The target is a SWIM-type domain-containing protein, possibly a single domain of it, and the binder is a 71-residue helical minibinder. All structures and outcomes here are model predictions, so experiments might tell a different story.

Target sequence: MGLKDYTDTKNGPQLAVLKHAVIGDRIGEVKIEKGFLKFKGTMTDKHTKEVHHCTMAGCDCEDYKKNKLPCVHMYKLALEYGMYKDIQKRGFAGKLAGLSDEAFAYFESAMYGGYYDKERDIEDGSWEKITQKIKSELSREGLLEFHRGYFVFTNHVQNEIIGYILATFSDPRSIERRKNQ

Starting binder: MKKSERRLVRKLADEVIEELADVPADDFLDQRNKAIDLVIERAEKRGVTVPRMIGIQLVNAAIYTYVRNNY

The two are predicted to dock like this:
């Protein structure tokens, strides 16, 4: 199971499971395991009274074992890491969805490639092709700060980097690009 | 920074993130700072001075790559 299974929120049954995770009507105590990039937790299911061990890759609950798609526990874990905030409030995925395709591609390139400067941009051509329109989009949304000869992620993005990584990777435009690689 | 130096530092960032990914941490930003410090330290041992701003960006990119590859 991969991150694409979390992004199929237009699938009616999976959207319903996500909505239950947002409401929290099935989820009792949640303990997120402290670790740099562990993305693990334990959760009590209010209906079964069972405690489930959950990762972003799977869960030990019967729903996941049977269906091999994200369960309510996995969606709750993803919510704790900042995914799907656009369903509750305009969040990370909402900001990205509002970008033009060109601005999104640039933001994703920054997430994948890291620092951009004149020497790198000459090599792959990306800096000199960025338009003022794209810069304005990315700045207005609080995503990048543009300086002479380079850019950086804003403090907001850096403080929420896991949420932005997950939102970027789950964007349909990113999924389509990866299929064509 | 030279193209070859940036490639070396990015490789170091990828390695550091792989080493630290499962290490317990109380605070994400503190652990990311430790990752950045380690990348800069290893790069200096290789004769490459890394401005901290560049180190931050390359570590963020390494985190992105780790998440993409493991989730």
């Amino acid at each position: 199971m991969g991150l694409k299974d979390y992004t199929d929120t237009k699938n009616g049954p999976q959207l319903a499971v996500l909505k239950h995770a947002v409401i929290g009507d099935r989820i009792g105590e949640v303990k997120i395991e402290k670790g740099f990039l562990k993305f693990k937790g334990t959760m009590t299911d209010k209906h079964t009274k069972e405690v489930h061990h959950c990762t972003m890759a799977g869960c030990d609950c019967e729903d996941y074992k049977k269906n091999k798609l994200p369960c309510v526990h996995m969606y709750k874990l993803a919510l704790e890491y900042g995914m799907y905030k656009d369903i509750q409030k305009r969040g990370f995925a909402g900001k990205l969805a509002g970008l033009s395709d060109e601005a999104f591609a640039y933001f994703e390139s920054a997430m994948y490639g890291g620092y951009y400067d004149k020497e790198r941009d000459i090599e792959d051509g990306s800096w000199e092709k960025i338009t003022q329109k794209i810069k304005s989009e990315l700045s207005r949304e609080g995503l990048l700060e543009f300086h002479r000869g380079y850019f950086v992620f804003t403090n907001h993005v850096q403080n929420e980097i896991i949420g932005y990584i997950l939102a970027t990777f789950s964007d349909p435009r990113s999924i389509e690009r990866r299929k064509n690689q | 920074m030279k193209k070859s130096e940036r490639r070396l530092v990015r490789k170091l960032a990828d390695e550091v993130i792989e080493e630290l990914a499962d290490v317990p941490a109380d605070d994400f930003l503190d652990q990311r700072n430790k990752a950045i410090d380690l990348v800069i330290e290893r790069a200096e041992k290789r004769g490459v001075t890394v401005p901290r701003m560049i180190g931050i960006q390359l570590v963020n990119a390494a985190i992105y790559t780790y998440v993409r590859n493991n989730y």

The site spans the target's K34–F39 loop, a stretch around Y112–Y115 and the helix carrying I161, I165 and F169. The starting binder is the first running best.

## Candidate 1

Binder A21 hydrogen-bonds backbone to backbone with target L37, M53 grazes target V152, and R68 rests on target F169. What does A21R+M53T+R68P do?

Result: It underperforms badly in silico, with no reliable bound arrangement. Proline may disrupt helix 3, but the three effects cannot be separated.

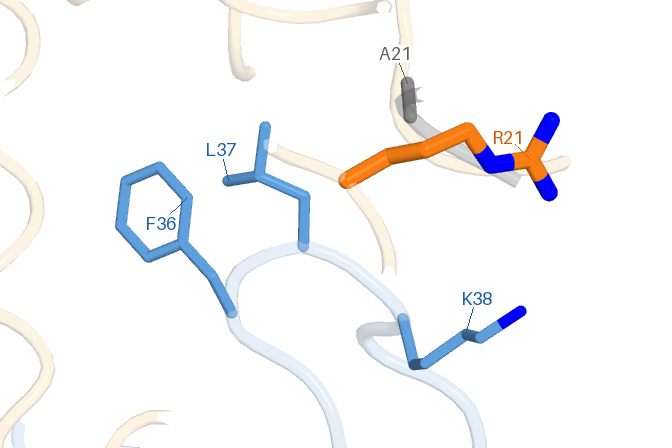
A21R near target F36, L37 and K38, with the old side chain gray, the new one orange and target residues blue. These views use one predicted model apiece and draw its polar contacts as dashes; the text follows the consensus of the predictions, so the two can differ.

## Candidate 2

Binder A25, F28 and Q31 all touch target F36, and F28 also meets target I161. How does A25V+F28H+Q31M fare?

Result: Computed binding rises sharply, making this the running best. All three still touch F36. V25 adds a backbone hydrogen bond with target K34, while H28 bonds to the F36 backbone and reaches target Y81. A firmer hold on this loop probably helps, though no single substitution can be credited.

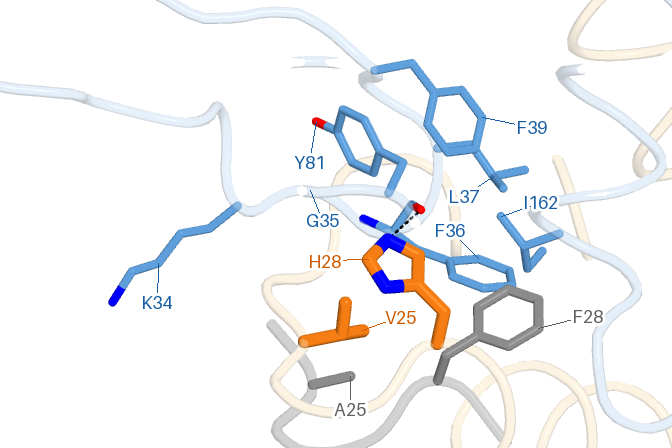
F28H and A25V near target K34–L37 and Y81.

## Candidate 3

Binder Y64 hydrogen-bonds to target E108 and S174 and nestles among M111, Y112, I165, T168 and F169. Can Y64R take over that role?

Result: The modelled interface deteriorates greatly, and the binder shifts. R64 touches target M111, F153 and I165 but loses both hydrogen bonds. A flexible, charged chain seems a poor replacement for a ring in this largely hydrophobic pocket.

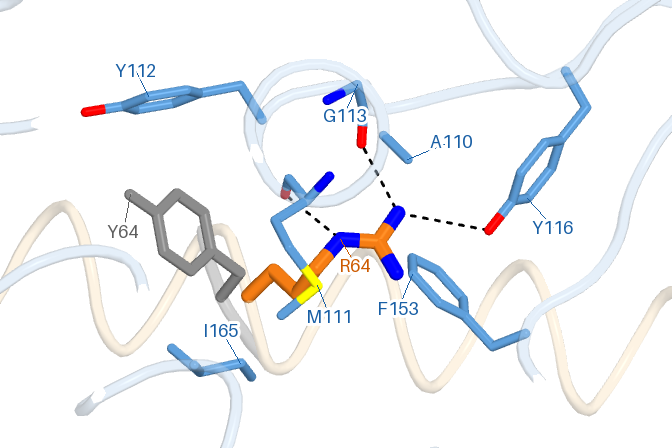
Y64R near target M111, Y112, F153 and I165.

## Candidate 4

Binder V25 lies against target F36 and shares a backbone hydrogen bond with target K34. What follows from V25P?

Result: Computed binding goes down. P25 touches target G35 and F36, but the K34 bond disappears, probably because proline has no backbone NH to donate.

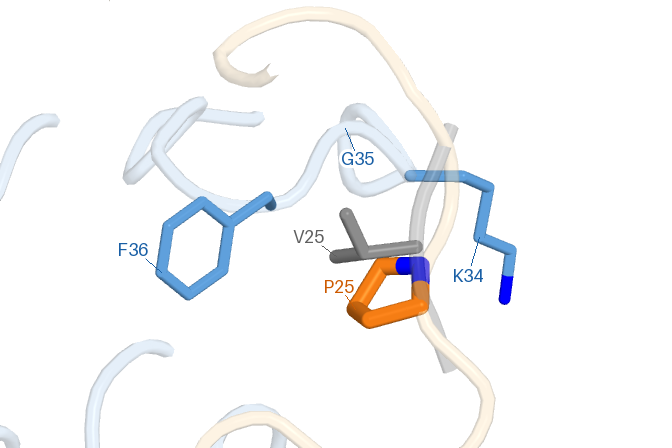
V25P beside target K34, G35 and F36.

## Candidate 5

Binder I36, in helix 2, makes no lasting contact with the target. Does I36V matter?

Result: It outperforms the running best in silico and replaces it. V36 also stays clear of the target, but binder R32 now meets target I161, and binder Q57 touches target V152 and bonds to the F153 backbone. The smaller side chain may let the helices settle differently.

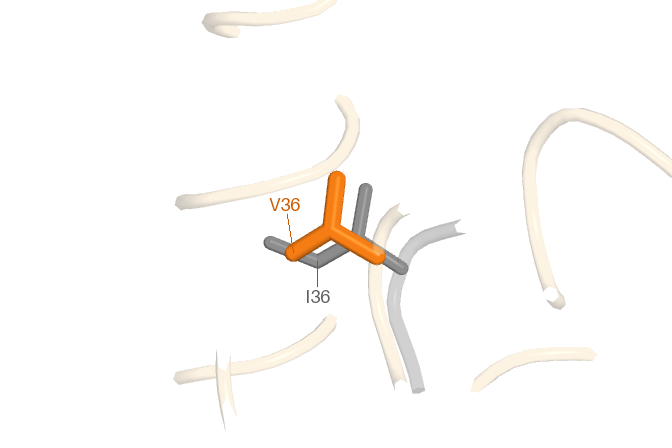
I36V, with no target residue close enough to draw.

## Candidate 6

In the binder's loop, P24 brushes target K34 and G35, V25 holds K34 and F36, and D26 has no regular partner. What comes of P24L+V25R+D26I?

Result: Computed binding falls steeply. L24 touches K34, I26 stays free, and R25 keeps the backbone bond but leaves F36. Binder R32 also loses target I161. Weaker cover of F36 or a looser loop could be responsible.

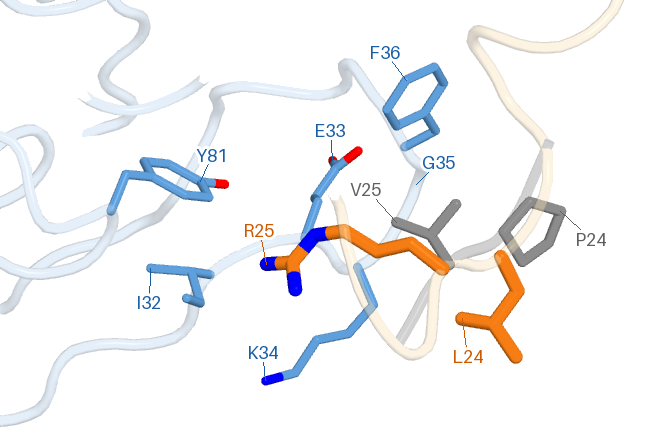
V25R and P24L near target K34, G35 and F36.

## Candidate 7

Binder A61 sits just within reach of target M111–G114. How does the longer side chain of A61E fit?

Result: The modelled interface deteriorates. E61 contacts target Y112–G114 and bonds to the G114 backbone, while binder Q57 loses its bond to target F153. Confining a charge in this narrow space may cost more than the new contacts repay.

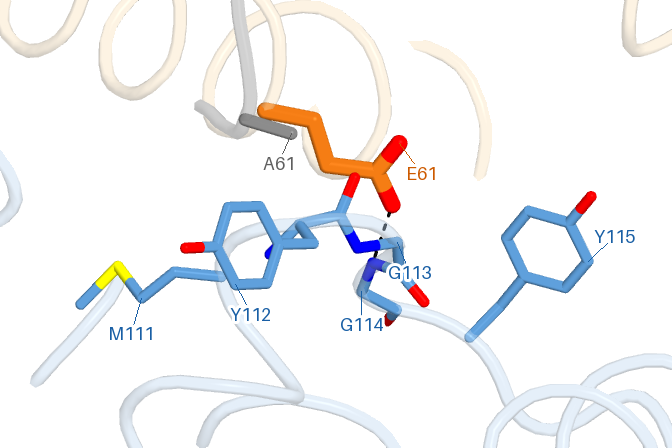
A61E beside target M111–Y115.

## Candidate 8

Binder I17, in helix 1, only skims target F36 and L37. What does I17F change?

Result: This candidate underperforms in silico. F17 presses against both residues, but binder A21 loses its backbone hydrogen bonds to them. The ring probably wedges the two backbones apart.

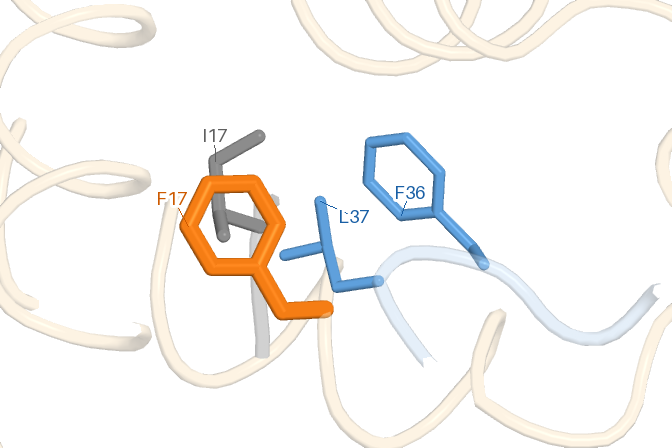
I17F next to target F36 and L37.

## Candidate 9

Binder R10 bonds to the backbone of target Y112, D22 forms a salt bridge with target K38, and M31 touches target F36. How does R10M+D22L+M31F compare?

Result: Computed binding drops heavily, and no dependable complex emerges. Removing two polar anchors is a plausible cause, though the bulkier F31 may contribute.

****************************************

> [EXERCISE DETAILS] Copy the lines above between the one holding "Result: Computed binding goes" and the one holding "Binder I36, in", inclusive. Drop the pictures.

> [SOLUTION TO THE PROBLEM]
Result: Computed binding goes down. P25 touches target G35 and F36, but the K34 bond disappears, probably because proline has no backbone NH to donate.

V25P beside target K34, G35 and F36.

## Candidate 5

Binder I36, in helix 2, makes no lasting contact with the target. Does I36V matter?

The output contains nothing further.